▶ [WORK INSTRUCTION]:
Examine each line of the data. Copy those that contain the string "Mutant".

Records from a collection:

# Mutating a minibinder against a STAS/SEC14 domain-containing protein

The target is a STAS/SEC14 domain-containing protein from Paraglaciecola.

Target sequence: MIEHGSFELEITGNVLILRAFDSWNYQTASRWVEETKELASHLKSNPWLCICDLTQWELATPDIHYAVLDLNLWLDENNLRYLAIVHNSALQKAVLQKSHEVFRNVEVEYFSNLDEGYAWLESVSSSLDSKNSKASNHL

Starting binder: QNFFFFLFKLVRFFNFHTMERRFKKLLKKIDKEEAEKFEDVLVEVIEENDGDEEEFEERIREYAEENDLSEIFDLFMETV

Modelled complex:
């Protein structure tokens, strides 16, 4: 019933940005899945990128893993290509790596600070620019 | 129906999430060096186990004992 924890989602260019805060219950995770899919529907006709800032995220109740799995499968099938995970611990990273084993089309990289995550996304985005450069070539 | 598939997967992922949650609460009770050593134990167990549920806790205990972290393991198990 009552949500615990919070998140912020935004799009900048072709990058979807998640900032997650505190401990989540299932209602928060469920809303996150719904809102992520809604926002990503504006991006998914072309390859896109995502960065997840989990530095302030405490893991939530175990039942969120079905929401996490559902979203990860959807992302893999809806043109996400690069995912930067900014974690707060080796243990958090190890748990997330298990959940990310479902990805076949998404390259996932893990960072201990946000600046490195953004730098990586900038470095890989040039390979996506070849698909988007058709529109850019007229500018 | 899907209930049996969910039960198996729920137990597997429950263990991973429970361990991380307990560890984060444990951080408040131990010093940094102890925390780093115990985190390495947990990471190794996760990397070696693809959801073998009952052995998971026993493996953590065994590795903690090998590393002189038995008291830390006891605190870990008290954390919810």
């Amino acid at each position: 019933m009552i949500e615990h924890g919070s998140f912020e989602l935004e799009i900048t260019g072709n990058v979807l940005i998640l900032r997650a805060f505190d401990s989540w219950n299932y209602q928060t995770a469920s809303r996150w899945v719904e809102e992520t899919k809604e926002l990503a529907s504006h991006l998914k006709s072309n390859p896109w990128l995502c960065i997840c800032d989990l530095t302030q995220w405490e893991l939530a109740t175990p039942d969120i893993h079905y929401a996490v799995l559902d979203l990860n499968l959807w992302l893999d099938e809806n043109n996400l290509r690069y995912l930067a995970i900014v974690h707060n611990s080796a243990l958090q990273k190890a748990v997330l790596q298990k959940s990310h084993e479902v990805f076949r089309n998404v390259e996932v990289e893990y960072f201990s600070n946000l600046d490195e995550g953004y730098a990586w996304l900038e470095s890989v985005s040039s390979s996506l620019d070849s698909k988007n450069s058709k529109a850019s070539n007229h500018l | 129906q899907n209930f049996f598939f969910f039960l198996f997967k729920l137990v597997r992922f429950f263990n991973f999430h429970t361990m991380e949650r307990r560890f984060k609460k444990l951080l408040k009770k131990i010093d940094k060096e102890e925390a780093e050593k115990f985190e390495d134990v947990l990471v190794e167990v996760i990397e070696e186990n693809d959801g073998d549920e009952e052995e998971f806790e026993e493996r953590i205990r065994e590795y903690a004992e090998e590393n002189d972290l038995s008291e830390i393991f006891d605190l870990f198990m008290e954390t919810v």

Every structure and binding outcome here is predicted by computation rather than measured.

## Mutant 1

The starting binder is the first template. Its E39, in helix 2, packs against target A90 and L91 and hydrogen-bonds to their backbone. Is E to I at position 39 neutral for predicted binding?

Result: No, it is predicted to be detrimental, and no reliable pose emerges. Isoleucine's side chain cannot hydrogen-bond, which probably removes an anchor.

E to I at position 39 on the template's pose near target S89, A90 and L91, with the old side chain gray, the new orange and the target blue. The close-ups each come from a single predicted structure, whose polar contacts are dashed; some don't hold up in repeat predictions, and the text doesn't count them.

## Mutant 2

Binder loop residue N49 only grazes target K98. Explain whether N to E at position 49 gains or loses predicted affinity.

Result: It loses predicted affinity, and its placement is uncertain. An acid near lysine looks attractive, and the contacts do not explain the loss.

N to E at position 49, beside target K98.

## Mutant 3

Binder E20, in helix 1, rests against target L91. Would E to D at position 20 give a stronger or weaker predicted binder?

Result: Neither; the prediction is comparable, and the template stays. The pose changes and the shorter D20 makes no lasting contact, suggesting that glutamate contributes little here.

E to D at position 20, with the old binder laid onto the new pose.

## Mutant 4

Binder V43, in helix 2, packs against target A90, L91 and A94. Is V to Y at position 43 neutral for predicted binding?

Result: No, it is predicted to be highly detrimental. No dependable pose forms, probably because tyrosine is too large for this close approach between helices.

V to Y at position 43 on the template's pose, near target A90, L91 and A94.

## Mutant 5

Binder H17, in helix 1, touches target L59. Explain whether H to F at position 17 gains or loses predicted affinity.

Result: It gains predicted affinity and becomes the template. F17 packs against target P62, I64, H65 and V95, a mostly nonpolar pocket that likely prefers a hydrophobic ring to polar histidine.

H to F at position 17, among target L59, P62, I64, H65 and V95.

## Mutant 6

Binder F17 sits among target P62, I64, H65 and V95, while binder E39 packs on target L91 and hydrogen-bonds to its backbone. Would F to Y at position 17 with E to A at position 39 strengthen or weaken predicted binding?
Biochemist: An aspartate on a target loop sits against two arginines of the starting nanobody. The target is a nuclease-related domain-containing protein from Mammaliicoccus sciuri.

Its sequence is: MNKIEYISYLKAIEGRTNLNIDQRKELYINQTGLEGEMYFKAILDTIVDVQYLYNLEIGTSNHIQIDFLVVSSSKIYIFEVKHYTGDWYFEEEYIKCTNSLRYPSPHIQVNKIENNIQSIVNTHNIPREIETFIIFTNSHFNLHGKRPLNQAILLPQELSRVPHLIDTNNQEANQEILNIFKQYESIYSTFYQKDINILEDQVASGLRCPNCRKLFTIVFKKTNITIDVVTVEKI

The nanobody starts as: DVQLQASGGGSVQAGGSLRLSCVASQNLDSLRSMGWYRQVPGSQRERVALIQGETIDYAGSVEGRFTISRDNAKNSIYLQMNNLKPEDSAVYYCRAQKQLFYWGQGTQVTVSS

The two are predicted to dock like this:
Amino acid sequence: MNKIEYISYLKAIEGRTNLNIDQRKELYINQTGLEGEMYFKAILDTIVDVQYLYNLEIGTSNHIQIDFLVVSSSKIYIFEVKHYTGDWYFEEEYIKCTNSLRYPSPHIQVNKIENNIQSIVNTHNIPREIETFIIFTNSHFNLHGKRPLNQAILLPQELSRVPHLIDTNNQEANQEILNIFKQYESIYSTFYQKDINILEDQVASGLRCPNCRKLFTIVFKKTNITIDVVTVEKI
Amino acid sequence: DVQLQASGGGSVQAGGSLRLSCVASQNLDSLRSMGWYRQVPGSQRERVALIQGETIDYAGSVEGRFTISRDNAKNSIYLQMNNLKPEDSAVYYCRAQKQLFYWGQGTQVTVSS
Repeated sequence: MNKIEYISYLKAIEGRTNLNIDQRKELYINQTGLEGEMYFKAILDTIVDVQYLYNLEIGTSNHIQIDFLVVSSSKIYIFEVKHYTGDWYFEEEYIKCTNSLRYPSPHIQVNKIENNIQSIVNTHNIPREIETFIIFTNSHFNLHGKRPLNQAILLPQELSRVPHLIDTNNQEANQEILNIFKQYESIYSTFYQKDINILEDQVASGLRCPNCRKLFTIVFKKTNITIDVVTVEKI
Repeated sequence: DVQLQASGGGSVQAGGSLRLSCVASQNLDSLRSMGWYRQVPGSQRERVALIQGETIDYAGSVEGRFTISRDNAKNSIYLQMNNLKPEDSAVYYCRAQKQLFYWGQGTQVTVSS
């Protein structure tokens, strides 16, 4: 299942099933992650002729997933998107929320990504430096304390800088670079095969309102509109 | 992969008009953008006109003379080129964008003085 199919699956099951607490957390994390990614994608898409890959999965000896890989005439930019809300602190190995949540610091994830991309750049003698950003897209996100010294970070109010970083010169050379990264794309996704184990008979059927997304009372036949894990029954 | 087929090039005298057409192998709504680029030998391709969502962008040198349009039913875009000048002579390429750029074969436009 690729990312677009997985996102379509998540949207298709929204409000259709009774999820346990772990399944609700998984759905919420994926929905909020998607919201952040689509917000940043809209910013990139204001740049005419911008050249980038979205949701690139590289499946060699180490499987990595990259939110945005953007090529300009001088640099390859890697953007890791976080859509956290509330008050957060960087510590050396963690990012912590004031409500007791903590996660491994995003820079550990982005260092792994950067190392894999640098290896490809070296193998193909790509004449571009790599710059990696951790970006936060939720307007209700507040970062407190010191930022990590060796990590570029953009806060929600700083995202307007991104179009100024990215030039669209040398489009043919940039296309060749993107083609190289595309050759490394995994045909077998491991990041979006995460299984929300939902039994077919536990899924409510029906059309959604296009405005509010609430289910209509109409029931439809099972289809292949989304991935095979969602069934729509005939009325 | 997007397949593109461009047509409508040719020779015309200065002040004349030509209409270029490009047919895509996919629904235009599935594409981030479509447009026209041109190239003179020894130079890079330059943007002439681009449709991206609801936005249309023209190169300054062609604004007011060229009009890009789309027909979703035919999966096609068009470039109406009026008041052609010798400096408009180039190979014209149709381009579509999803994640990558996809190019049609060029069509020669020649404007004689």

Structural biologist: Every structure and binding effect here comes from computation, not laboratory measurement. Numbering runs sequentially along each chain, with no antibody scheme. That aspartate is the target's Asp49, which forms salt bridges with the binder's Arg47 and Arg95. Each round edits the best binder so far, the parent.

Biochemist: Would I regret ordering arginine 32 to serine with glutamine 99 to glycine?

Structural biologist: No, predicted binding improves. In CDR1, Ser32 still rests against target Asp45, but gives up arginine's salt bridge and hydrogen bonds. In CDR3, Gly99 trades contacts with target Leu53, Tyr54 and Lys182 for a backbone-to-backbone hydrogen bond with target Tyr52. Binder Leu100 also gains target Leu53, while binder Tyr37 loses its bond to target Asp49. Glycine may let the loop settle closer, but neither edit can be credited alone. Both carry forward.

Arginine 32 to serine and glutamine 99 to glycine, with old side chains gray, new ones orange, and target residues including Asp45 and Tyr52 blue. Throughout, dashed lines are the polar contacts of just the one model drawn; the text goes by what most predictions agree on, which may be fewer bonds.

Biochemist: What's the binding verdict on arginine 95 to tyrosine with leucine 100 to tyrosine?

▶ [YOUR RESPONSE]:
## Mutant 1
## Mutant 2
## Mutant 3
## Mutant 4
## Mutant 5
## Mutant 6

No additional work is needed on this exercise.